[Stored data]
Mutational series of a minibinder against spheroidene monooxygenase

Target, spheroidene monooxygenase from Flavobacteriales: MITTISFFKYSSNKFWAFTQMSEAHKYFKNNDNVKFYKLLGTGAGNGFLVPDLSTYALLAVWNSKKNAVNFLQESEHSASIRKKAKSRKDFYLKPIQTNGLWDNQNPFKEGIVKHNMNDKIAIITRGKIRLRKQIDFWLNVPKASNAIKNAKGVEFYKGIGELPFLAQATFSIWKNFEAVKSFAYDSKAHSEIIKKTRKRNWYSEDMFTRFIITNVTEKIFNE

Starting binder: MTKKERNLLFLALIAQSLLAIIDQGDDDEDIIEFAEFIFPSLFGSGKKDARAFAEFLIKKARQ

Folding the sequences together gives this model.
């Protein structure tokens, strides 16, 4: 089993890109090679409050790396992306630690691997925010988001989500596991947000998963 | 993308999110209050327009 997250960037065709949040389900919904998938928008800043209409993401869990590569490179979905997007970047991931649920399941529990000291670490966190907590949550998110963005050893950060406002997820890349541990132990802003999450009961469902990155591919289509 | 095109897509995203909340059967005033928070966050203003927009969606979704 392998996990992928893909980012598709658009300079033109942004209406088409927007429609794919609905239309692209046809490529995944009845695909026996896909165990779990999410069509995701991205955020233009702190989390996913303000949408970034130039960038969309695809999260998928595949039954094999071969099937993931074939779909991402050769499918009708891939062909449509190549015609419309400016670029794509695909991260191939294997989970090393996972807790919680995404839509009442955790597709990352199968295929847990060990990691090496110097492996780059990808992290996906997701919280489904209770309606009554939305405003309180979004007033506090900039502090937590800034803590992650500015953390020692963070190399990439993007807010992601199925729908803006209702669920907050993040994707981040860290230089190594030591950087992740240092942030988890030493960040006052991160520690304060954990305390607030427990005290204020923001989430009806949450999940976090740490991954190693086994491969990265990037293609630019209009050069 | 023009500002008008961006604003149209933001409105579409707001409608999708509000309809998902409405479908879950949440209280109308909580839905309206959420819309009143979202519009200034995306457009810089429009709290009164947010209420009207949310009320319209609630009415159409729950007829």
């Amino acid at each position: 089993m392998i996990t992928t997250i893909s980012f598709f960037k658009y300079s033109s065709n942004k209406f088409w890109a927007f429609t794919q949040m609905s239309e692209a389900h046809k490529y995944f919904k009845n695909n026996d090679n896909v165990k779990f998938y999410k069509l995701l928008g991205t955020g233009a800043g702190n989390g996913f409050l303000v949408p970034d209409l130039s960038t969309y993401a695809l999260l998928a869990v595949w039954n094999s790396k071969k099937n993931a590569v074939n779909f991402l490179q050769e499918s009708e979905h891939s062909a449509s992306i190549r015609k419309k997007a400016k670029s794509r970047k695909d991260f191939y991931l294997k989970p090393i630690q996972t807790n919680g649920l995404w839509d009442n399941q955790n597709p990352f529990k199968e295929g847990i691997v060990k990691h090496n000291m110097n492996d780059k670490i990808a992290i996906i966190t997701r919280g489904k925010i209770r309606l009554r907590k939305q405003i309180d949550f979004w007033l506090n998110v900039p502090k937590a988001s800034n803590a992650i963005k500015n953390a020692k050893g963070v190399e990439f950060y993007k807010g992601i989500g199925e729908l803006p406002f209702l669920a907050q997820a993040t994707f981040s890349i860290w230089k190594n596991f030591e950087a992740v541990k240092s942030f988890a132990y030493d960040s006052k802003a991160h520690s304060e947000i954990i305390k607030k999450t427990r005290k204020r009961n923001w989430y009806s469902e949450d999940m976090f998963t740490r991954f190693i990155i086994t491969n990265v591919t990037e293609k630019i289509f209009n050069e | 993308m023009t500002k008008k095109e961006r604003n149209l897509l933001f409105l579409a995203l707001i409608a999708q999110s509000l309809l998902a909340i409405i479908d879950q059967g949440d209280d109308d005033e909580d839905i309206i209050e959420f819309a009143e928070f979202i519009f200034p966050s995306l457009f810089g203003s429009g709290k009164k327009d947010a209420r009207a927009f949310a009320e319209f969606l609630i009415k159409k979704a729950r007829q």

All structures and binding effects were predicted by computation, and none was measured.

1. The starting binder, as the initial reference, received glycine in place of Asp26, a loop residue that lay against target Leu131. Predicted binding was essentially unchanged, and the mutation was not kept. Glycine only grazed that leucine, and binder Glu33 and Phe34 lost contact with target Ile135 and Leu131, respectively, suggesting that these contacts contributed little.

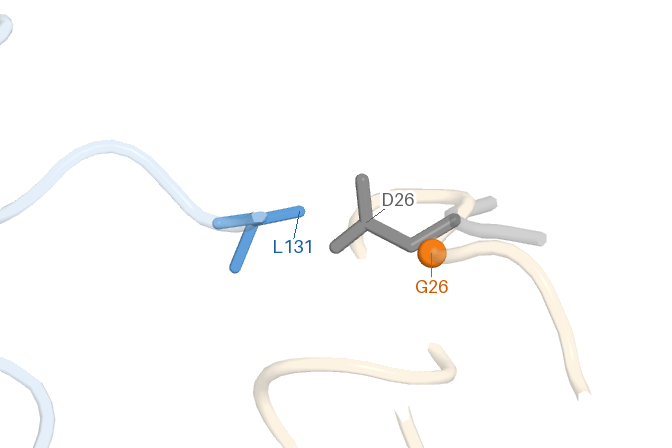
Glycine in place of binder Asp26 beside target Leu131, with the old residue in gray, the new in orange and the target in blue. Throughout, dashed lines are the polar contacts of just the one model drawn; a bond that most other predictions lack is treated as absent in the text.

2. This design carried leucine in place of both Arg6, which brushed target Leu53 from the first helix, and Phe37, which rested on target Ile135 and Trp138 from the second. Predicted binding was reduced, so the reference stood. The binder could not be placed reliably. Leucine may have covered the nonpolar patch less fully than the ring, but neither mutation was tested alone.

§ YOUR OBJECTIVE:
Reproduce exactly and only the lines from the one with "1. The starting" through the final line of the records above, inclusive. Pictures must be left out.

§ TASK SOLUTION:
1. The starting binder, as the initial reference, received glycine in place of Asp26, a loop residue that lay against target Leu131. Predicted binding was essentially unchanged, and the mutation was not kept. Glycine only grazed that leucine, and binder Glu33 and Phe34 lost contact with target Ile135 and Leu131, respectively, suggesting that these contacts contributed little.

Glycine in place of binder Asp26 beside target Leu131, with the old residue in gray, the new in orange and the target in blue. Throughout, dashed lines are the polar contacts of just the one model drawn; a bond that most other predictions lack is treated as absent in the text.

2. This design carried leucine in place of both Arg6, which brushed target Leu53 from the first helix, and Phe37, which rested on target Ile135 and Trp138 from the second. Predicted binding was reduced, so the reference stood. The binder could not be placed reliably. Leucine may have covered the nonpolar patch less fully than the ring, but neither mutation was tested alone.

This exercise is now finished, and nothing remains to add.